Abstract:
BACKGROUND : Optimal contracting continues to dominate boardroom and dinner discussions
worldwide in light of the 2008 global financial crisis and especially in South Africa, due to the
growing income gap. Increased scrutiny is being placed on South African state-owned entities
(SOEs), as a result of the seemingly poor performance of SOEs. Some of the SOEs are reported
to have received financial bailouts from taxpayers’ money, while executives are raking in
millions of rands in remuneration, provoking some concerns on the alignment of executive
pay to company performance in SOEs.
AIM : The study will assist remuneration committees and policymakers in the structuring of
executive pay in SOEs to ensure alignment to company performance.
SETTING : The study sought to assess, based on empirical evidence, if there is a positive
relationship between Chief Executive Officer (CEO) and Chief Financial Officer (CFO)
remuneration and company performance in South African SOEs in the period between 2010
and 2014. All 21 Schedule 2 SOEs were included in the study.
METHODS : The research was a quantitative archival research methodology. Correlation and
multiple regression analysis were the main statistical techniques used in this study.

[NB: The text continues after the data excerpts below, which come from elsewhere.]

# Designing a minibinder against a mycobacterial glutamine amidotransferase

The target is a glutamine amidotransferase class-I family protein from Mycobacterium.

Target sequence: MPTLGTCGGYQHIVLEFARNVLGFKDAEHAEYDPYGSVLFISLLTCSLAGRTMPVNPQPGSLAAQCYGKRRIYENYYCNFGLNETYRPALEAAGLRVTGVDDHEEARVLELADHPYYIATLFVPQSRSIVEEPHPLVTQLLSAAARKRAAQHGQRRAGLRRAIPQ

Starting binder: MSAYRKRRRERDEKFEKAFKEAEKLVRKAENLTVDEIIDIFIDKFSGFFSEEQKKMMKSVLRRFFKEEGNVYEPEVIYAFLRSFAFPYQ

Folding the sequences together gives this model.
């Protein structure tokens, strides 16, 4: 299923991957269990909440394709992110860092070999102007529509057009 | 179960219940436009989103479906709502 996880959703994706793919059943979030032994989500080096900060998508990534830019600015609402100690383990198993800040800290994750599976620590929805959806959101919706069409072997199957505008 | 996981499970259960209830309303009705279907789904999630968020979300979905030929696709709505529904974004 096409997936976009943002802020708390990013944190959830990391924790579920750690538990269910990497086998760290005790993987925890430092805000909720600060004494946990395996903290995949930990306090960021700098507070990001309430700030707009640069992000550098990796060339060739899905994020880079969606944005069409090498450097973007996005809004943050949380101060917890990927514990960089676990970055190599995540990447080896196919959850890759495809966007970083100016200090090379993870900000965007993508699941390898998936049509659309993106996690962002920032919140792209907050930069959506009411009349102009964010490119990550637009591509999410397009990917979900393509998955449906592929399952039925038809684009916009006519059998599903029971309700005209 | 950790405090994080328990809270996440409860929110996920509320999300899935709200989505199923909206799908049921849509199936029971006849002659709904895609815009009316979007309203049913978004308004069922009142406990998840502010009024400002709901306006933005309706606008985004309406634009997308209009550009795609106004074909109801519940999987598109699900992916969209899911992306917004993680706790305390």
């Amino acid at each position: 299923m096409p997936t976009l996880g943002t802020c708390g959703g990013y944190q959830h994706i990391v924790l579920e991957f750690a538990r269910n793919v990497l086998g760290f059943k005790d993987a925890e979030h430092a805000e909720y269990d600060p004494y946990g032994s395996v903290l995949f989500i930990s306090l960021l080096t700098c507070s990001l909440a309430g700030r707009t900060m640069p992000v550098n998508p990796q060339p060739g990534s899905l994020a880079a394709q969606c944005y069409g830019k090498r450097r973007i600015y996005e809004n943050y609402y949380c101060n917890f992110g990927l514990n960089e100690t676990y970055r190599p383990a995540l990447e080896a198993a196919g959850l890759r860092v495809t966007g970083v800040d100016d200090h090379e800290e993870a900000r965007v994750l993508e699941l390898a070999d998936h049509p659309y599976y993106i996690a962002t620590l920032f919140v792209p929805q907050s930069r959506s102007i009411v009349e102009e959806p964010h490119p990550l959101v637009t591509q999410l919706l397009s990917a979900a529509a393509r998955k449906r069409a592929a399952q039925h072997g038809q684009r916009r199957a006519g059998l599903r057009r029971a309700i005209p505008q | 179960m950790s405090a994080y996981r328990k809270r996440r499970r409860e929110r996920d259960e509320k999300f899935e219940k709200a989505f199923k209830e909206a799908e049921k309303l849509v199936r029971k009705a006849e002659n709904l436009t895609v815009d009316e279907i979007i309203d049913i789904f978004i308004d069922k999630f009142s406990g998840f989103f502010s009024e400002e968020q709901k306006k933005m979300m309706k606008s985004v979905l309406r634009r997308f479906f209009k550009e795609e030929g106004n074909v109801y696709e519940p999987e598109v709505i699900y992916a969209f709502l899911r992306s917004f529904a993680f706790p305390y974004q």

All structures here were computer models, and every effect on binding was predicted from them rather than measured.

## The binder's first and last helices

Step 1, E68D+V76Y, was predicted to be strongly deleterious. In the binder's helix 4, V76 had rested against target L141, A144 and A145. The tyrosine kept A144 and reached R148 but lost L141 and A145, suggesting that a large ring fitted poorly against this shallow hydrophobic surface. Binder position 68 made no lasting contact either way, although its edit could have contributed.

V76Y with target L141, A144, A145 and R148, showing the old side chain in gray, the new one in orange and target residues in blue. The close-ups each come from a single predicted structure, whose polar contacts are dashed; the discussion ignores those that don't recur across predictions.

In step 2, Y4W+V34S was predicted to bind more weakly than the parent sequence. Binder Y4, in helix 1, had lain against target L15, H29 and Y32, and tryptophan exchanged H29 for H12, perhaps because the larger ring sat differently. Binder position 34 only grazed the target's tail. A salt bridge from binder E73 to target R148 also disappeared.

RESULTS : Contrary to popular media, a positive relationship between CEO and CFO
remuneration (fixed pay and short-term incentives) and company performance in SOEs was
observed. Company size appears to be the key determiner of fixed pay in SOEs. The positive
relationship was mainly noted on absolute profitability measurements like EBITDA (earnings
before interest and tax and depreciation and amortisation) and net profit.
CONCLUSION : SOE remuneration committees and policymakers should maintain the positive
relationship; however, more emphasis should be placed on financial efficiency measurements
so as to enhance efficiencies in SOEs.